The video landed Gregg and Evan on The Tonight Show. ABC News put them among their People of the Year. JibJab would go on to tally 80 million views through the campaign season. Today, that would be a weak performance for a Taylor Swift video; in 2004, when only 25 percent of US adults had broadband at home and the iPhone was just a glimmer in Cupertino’s eye, it was a revelation.

The Spiridellis brothers also took it as a sign. “When we were doing ‘This Land!’ you could create one thing that would appeal to 100 million people. The internet hadn’t been split into a billion niches yet,” says Gregg. “But what we realized was, as good as we might be in terms of creating really funny little shorts, there was no way we were going to keep pumping out hits that big.”

JibJab continued to make funny videos, it just did so less frequently. Meanwhile, the duo focused their business efforts on making funny greeting cards that let you insert a photo of your face. That started in 2007, presaging the internet's appetite for hyper-personalization. (See: Bitmoji.)

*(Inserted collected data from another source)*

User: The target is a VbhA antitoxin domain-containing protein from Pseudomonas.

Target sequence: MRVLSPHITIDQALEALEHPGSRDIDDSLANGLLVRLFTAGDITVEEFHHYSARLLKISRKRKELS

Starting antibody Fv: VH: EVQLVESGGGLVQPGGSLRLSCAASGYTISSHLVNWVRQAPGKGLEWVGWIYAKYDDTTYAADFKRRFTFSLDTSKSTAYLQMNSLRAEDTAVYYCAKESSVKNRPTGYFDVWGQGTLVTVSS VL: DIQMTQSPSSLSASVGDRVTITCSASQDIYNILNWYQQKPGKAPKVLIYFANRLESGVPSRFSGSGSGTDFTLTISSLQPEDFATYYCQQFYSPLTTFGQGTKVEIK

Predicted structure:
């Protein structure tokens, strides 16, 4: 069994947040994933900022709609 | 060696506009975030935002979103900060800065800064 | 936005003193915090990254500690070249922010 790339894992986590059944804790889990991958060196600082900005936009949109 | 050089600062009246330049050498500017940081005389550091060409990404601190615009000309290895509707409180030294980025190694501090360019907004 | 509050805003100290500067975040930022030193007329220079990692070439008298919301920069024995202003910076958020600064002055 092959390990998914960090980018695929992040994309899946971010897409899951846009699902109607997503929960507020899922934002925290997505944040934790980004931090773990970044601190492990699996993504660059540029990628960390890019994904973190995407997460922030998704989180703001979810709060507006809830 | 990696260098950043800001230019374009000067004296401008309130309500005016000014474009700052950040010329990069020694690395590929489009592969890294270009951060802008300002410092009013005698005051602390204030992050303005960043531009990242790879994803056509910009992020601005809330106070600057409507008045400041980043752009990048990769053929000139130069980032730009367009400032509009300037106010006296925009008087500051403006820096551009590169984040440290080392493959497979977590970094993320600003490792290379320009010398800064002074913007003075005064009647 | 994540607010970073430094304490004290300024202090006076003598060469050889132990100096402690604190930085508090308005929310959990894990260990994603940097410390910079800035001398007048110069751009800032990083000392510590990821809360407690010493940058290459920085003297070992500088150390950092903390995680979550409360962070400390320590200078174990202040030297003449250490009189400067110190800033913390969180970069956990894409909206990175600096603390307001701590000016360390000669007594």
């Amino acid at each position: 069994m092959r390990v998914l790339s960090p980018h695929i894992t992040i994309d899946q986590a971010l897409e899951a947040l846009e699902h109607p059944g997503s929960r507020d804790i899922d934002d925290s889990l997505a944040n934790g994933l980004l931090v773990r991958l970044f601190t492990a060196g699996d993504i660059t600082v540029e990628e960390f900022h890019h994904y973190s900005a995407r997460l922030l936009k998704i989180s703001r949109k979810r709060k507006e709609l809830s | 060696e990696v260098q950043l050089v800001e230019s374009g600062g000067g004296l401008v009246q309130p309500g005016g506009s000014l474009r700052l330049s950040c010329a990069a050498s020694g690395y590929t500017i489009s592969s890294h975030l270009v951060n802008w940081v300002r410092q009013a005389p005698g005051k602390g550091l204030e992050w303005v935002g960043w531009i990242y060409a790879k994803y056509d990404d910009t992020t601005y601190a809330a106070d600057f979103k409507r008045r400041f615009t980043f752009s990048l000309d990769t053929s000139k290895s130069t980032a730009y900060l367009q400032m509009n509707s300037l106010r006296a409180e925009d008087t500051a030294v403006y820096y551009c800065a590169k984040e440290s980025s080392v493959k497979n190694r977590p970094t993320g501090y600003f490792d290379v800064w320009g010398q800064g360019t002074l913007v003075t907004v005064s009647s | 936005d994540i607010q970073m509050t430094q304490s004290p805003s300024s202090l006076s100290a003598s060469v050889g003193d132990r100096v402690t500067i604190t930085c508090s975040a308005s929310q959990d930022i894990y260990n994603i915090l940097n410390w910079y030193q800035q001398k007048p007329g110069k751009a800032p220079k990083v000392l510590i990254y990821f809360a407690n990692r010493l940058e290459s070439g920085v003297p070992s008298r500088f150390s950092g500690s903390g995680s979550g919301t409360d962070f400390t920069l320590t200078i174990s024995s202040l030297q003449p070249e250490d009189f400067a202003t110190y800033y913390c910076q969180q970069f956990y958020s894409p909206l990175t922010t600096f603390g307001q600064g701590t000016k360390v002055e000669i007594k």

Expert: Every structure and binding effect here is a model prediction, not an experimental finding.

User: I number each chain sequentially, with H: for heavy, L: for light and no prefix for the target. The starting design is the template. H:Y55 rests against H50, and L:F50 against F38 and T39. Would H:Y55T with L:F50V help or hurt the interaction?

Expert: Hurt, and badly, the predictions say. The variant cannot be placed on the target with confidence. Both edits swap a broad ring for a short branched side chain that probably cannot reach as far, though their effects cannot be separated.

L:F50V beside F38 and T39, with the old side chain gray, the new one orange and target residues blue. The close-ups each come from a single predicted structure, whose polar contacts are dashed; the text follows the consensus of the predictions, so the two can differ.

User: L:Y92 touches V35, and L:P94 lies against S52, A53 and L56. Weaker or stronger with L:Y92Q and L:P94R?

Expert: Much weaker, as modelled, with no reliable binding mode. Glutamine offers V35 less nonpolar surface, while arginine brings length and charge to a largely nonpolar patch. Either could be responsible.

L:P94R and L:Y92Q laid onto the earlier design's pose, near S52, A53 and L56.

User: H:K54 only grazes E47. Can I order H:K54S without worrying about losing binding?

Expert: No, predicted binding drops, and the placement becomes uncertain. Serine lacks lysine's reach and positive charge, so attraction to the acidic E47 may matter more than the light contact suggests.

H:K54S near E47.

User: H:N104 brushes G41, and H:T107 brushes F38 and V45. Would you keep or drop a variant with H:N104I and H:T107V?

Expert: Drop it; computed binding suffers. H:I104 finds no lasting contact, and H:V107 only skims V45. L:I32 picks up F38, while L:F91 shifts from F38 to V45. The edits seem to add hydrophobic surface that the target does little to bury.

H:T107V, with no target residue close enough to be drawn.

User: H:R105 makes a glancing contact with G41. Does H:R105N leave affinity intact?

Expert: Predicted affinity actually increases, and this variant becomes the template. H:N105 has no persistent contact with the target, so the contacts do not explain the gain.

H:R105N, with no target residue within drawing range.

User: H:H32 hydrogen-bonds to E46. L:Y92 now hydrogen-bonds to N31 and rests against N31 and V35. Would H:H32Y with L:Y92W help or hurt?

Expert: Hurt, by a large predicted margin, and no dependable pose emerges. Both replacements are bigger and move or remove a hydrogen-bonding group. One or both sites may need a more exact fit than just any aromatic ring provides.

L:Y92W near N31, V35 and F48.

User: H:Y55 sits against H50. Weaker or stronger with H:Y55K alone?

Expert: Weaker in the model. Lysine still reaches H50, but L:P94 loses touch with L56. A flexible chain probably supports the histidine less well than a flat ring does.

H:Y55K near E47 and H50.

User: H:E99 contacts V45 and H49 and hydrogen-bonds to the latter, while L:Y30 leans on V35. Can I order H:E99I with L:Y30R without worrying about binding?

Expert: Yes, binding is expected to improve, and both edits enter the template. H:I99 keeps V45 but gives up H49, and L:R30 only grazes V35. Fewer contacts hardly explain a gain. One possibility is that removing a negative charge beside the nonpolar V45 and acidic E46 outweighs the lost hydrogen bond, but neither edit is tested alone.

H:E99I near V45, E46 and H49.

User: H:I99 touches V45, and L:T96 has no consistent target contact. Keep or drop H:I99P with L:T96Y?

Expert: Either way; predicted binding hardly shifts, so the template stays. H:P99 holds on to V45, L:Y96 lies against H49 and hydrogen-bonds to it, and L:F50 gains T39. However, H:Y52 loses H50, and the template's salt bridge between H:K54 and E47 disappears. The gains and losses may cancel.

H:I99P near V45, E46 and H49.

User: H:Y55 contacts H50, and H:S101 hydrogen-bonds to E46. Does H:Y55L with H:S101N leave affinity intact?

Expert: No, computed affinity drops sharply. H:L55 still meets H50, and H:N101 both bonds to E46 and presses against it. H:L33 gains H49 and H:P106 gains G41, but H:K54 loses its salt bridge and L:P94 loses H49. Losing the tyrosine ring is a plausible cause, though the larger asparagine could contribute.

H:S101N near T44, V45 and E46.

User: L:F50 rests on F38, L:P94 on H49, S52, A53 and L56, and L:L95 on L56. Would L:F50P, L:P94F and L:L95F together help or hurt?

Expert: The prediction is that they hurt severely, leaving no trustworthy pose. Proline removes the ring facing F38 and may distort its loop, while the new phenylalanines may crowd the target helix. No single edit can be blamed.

The business is still up and running. But along the way, Gregg and Evan had kids. And in the vast saccharine wasteland of children’s entertainment, they saw an opportunity.

Hooray for A

When the JibJab brothers embarked on their kids-content quest, they started at the front of the alphabet. “Hooray for A,” the very first StoryBots video, doesn’t closely resemble more recent fare. The animation is more straightforward, and the song’s lesson—”a” is a letter, and here are some words that start with it—isn’t all that ambitious. But in it, you can see the outlines of an overarching philosophy. It’s funny. It’s self-aware. Most of all, it’s an earworm.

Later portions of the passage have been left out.